▶ [ACTION ITEM] Take the data below and write it out exactly, except for the pictures.

□ □ □

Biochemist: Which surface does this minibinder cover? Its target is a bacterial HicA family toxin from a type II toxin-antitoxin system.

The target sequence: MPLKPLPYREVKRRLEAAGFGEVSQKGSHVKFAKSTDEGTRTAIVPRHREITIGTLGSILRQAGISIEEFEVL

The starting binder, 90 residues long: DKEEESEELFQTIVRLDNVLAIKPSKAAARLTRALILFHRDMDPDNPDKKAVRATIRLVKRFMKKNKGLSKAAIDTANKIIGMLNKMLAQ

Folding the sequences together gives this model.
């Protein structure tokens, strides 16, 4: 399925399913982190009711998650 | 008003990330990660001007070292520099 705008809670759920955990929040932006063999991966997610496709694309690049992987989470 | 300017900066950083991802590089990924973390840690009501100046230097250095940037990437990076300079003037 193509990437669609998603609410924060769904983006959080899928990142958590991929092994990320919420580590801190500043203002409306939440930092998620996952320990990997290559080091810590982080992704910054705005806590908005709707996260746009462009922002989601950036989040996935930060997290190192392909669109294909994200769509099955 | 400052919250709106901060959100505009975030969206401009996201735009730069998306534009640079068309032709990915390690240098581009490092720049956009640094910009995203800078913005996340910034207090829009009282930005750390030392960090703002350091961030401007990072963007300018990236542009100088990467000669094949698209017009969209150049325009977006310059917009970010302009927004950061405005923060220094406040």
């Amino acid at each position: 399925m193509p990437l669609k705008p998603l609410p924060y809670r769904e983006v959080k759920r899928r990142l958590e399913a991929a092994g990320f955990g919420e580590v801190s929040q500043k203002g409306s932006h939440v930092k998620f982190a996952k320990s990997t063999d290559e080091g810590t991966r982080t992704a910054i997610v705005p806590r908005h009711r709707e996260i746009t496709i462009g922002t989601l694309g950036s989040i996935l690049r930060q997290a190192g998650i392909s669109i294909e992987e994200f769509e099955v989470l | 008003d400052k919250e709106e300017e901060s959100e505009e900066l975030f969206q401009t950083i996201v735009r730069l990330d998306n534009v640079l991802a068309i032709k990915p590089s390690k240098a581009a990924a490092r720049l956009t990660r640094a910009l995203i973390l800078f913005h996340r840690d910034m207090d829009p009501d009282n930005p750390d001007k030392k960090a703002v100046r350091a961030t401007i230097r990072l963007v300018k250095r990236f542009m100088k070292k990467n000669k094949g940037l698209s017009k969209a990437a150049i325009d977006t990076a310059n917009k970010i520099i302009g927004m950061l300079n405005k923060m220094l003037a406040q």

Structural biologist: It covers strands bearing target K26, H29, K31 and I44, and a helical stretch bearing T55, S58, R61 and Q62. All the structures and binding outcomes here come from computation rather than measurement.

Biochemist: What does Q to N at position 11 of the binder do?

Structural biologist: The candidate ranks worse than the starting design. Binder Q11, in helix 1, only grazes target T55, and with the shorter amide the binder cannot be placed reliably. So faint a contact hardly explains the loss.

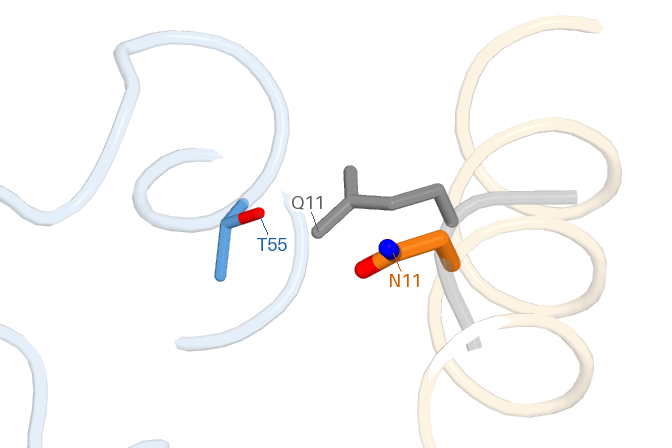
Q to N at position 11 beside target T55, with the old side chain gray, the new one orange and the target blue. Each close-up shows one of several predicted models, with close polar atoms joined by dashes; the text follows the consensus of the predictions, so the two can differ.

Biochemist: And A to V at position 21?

□ □ □

▶ [FINISHED TASK]
Biochemist: Which surface does this minibinder cover? Its target is a bacterial HicA family toxin from a type II toxin-antitoxin system.

The target sequence: MPLKPLPYREVKRRLEAAGFGEVSQKGSHVKFAKSTDEGTRTAIVPRHREITIGTLGSILRQAGISIEEFEVL

The starting binder, 90 residues long: DKEEESEELFQTIVRLDNVLAIKPSKAAARLTRALILFHRDMDPDNPDKKAVRATIRLVKRFMKKNKGLSKAAIDTANKIIGMLNKMLAQ

Folding the sequences together gives this model.
């Protein structure tokens, strides 16, 4: 399925399913982190009711998650 | 008003990330990660001007070292520099 705008809670759920955990929040932006063999991966997610496709694309690049992987989470 | 300017900066950083991802590089990924973390840690009501100046230097250095940037990437990076300079003037 193509990437669609998603609410924060769904983006959080899928990142958590991929092994990320919420580590801190500043203002409306939440930092998620996952320990990997290559080091810590982080992704910054705005806590908005709707996260746009462009922002989601950036989040996935930060997290190192392909669109294909994200769509099955 | 400052919250709106901060959100505009975030969206401009996201735009730069998306534009640079068309032709990915390690240098581009490092720049956009640094910009995203800078913005996340910034207090829009009282930005750390030392960090703002350091961030401007990072963007300018990236542009100088990467000669094949698209017009969209150049325009977006310059917009970010302009927004950061405005923060220094406040």
């Amino acid at each position: 399925m193509p990437l669609k705008p998603l609410p924060y809670r769904e983006v959080k759920r899928r990142l958590e399913a991929a092994g990320f955990g919420e580590v801190s929040q500043k203002g409306s932006h939440v930092k998620f982190a996952k320990s990997t063999d290559e080091g810590t991966r982080t992704a910054i997610v705005p806590r908005h009711r709707e996260i746009t496709i462009g922002t989601l694309g950036s989040i996935l690049r930060q997290a190192g998650i392909s669109i294909e992987e994200f769509e099955v989470l | 008003d400052k919250e709106e300017e901060s959100e505009e900066l975030f969206q401009t950083i996201v735009r730069l990330d998306n534009v640079l991802a068309i032709k990915p590089s390690k240098a581009a990924a490092r720049l956009t990660r640094a910009l995203i973390l800078f913005h996340r840690d910034m207090d829009p009501d009282n930005p750390d001007k030392k960090a703002v100046r350091a961030t401007i230097r990072l963007v300018k250095r990236f542009m100088k070292k990467n000669k094949g940037l698209s017009k969209a990437a150049i325009d977006t990076a310059n917009k970010i520099i302009g927004m950061l300079n405005k923060m220094l003037a406040q």

Structural biologist: It covers strands bearing target K26, H29, K31 and I44, and a helical stretch bearing T55, S58, R61 and Q62. All the structures and binding outcomes here come from computation rather than measurement.

Biochemist: What does Q to N at position 11 of the binder do?

Structural biologist: The candidate ranks worse than the starting design. Binder Q11, in helix 1, only grazes target T55, and with the shorter amide the binder cannot be placed reliably. So faint a contact hardly explains the loss.

Q to N at position 11 beside target T55, with the old side chain gray, the new one orange and the target blue. Each close-up shows one of several predicted models, with close polar atoms joined by dashes; the text follows the consensus of the predictions, so the two can differ.

Biochemist: And A to V at position 21?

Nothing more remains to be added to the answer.